Better use systemd as a reliable cron replacement https://wiki.archlinux.org/index.php/Systemd/Timers

Not that I have a problem with systemd, which I don't hate and I use extensively (both in my customers' products and on my machine because it's the default init system of the distro I use), but this thread illustrates a lot of why a lot of pre-systemd Linux users just don't dig it.

Every time someone asks "why should I use systemd instead of cron" they get these (technically correct -- the best kind of correct!) answers about how systemd timers allow you to attach jobs to cgroups, define dependencies, test unit files separately vs. changing crontabs for 1 minute ahead (which I don't think is a "cron idiom" -- I've certainly never done i -- but we all have our weird hacks), and how it has built-in jitter options and per-job environment settings and whatnot.

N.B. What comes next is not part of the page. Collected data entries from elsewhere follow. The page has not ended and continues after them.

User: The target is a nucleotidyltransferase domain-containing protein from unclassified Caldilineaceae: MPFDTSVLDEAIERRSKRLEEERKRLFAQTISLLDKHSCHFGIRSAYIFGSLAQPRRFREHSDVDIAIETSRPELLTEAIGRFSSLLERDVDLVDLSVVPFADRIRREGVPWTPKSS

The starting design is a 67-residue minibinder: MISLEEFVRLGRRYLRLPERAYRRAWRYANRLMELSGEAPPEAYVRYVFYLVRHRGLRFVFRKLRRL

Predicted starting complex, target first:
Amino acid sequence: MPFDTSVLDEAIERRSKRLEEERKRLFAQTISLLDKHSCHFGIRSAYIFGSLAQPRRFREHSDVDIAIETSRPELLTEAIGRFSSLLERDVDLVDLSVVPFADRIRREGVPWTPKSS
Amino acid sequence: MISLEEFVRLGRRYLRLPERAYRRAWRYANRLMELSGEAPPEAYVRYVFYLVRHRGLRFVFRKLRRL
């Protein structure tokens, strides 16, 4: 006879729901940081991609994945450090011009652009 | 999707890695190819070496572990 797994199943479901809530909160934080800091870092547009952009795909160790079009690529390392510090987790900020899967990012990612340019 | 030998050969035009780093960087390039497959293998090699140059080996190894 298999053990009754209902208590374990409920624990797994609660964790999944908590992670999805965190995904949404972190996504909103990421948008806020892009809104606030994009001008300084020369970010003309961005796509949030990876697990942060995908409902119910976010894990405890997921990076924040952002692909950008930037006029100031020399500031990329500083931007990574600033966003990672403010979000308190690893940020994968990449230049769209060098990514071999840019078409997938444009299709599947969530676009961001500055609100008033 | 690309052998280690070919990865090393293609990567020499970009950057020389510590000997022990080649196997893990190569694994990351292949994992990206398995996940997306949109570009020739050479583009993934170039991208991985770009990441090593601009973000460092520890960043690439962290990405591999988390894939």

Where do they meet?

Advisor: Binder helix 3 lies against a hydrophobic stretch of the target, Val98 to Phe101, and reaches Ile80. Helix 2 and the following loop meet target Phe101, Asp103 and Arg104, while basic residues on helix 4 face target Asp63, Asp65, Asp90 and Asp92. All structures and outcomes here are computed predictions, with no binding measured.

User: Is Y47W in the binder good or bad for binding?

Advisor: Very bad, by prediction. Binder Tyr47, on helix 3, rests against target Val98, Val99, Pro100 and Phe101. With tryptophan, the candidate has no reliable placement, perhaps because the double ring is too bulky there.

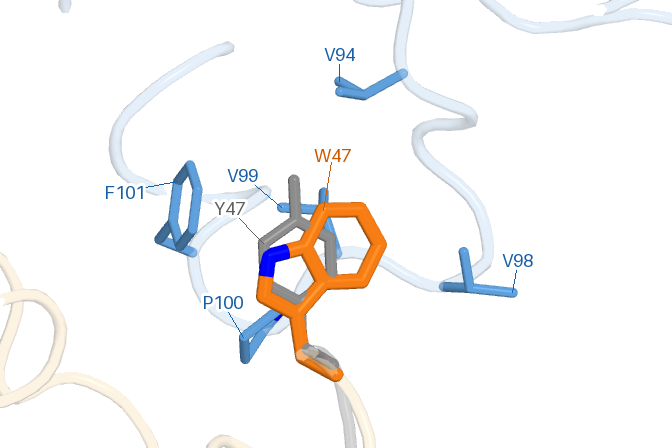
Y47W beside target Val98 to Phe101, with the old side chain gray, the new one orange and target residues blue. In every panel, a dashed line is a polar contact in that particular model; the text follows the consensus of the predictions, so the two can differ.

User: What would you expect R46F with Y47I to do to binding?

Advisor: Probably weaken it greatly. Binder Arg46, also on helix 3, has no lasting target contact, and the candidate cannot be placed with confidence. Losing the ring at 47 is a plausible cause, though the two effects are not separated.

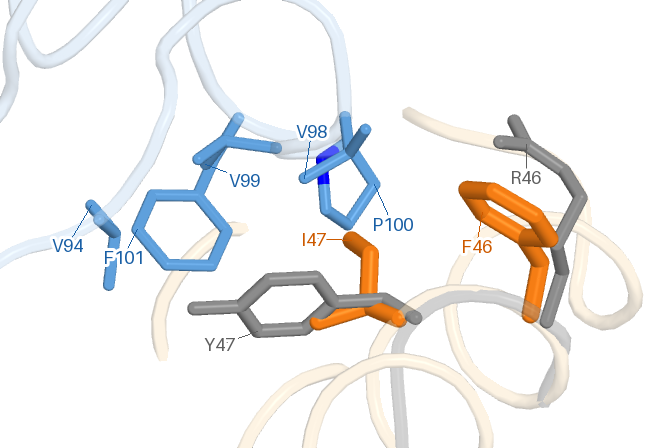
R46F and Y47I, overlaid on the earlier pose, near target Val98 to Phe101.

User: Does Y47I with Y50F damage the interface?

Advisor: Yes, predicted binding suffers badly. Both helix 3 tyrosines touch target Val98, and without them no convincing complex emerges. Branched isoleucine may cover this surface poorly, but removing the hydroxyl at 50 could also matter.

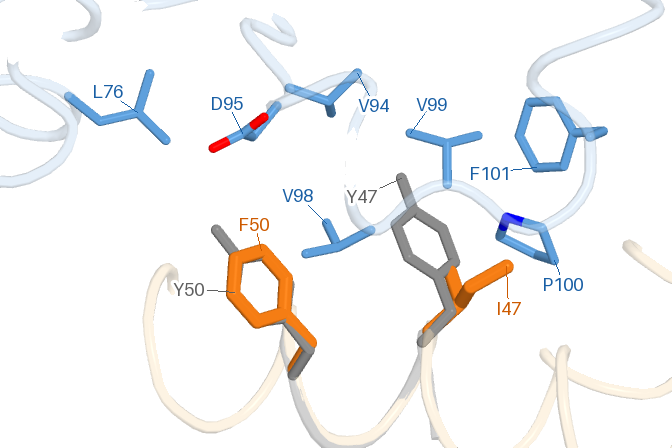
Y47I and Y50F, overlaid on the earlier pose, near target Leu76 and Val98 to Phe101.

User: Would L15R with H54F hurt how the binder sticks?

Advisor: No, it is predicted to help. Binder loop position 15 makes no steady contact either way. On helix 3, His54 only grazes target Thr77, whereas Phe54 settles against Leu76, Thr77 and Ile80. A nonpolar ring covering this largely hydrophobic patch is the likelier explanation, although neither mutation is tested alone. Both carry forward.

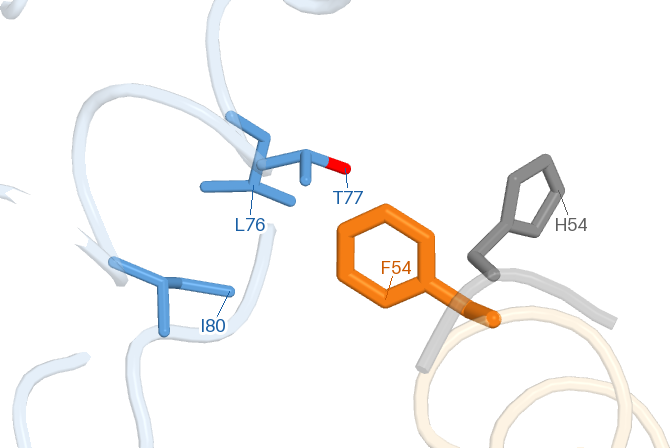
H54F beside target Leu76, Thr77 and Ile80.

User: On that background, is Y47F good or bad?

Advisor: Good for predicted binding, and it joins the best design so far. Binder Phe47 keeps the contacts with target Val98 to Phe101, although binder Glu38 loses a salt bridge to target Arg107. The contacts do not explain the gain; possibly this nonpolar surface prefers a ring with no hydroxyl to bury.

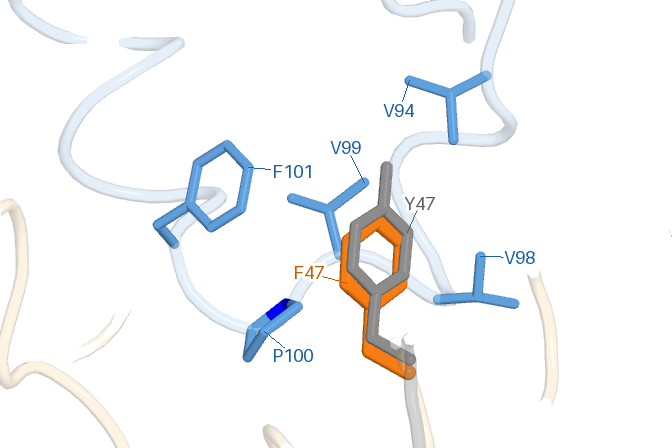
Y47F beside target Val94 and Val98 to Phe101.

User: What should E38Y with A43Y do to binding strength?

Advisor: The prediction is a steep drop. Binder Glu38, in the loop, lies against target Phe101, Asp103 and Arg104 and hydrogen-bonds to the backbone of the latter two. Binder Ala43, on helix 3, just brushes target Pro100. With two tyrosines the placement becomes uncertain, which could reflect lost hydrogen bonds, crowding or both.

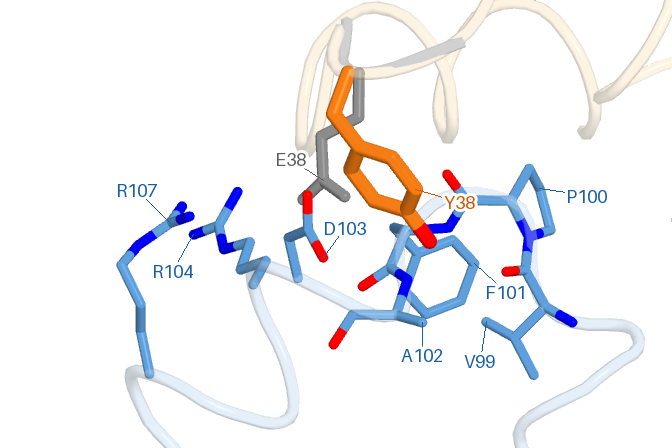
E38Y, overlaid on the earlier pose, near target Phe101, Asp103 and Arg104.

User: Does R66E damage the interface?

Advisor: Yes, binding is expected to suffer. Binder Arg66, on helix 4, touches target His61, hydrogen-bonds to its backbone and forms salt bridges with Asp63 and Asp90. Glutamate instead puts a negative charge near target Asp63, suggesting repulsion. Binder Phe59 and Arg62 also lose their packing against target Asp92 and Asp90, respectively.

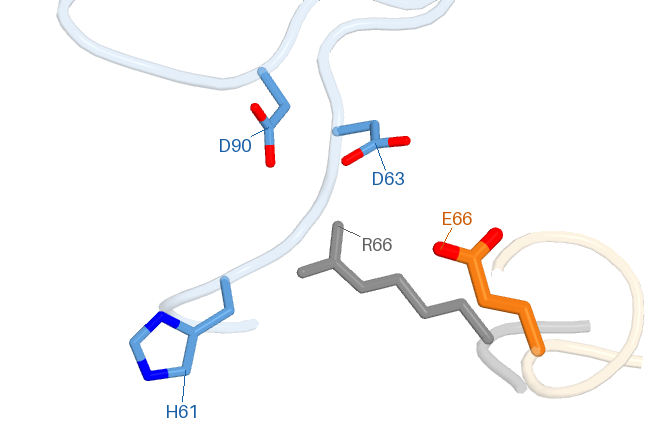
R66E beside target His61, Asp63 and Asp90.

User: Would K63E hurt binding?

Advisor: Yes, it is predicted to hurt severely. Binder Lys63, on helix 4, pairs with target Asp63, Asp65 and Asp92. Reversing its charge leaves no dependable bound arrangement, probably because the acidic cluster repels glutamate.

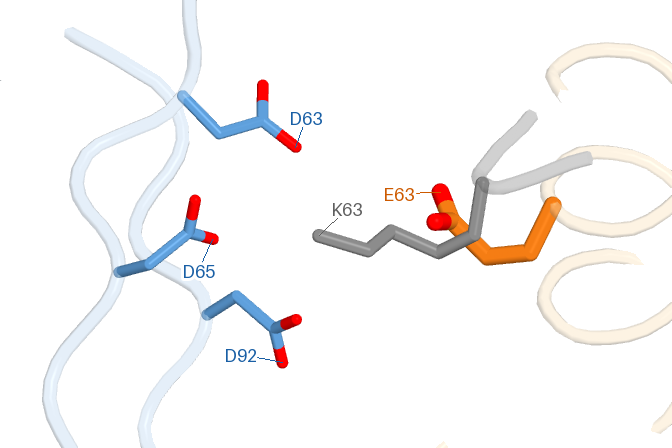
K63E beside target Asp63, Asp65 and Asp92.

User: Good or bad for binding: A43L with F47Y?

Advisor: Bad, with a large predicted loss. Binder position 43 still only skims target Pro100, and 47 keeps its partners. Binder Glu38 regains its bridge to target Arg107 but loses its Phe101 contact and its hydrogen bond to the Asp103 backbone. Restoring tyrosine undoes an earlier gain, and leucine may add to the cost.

These are all very relevant for real-life workloads of super advanced cloud systems, I'm sure. (Which I'm not saying in a derogatory way. I haven't written back-end code in like 12 years now, the things that are happening there today blow my mind. I know these are complex systems so I'm pretty sure they have complex problems which have complex solutions.)

But guys, I just need to run a bash script every day at 2 AM. 99% of us just need to run a bash script every day at 2 AM. This has worked reliably in cron since practically forever. I have grumpily learned the new way of doing it but I can't really justify the time I've put into it, nor the (very extensive) troubleshooting that was involved in it. I just woke up one morning and sat down in front of a Linux machine and I found out that there's a new way to run things at 2 AM.

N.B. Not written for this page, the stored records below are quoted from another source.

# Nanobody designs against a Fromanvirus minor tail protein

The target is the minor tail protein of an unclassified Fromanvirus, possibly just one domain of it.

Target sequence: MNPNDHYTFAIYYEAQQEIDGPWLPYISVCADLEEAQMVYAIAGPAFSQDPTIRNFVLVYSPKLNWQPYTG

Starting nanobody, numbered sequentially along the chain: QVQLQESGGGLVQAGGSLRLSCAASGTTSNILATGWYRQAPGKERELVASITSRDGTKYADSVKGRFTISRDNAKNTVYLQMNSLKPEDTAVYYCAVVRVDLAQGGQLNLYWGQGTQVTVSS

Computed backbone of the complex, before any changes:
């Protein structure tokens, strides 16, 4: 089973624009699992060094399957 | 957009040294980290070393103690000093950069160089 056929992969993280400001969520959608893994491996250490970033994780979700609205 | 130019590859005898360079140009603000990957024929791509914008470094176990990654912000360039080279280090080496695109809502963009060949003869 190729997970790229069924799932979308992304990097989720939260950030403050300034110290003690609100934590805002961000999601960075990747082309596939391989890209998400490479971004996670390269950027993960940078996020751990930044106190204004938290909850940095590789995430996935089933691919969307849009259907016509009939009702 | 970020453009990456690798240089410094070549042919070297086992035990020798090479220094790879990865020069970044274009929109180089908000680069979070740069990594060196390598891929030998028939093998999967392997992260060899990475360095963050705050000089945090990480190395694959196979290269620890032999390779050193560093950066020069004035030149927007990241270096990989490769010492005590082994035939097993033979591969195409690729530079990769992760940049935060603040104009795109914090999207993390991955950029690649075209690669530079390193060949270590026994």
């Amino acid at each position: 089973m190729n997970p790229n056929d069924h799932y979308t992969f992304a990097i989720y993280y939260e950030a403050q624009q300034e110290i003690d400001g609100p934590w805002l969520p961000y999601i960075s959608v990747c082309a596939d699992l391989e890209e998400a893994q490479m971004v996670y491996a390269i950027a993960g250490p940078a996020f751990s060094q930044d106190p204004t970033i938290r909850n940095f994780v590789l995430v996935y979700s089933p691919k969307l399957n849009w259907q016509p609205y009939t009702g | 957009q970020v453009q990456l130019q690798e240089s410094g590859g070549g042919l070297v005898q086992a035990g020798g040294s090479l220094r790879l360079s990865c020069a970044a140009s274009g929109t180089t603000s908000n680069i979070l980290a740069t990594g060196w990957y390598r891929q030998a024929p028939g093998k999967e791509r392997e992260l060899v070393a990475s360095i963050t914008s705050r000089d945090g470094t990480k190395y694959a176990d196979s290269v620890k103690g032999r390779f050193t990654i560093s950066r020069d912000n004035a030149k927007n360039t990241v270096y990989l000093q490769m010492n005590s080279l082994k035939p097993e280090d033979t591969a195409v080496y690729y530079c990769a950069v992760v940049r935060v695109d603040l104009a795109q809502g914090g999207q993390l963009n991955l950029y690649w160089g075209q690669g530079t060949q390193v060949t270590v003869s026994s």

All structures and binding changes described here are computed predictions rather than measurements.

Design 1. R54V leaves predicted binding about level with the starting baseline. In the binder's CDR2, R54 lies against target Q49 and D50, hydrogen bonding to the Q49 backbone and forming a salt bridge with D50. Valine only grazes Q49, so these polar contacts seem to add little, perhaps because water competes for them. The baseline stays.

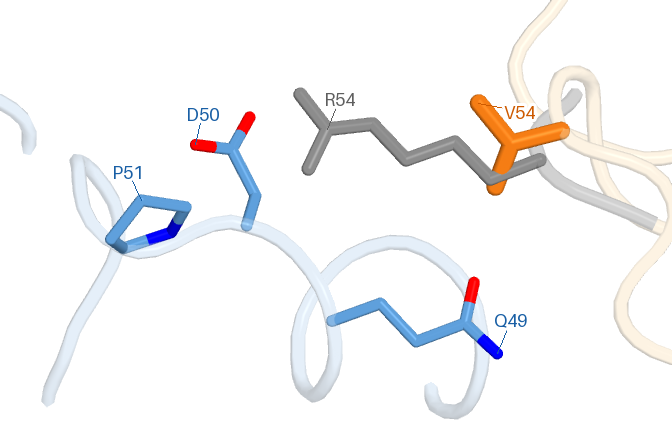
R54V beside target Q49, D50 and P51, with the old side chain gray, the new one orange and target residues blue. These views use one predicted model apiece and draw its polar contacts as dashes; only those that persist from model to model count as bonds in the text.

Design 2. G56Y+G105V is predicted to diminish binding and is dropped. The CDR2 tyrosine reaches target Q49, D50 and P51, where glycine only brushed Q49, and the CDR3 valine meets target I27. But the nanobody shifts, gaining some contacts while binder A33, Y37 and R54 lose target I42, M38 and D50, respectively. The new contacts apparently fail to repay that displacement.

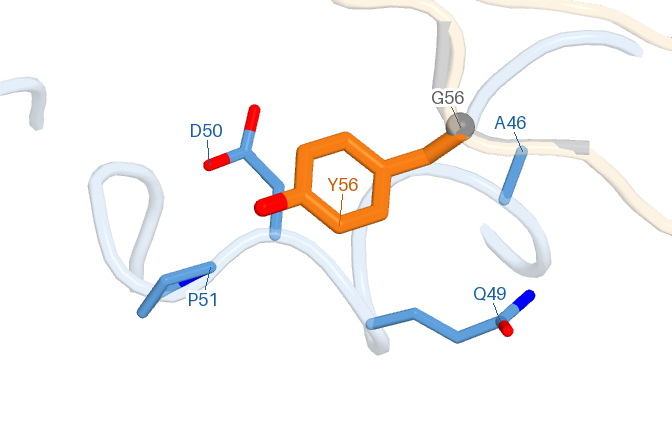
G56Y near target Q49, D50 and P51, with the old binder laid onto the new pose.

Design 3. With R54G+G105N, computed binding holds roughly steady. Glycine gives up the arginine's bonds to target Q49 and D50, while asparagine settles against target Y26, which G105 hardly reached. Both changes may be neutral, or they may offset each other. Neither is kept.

If you want to woo me with cool systemd-timers features, tell me that it finally has an equivalent to cron's MAILTO, so that I don't have to write yet another systemd unit file that wraps a script written by me if I want to get a notification when a job has failed, because somehow that hasn't made its way into the "everything but the kitchen sink" list which otherwise includes things like attaching jobs to cgroups.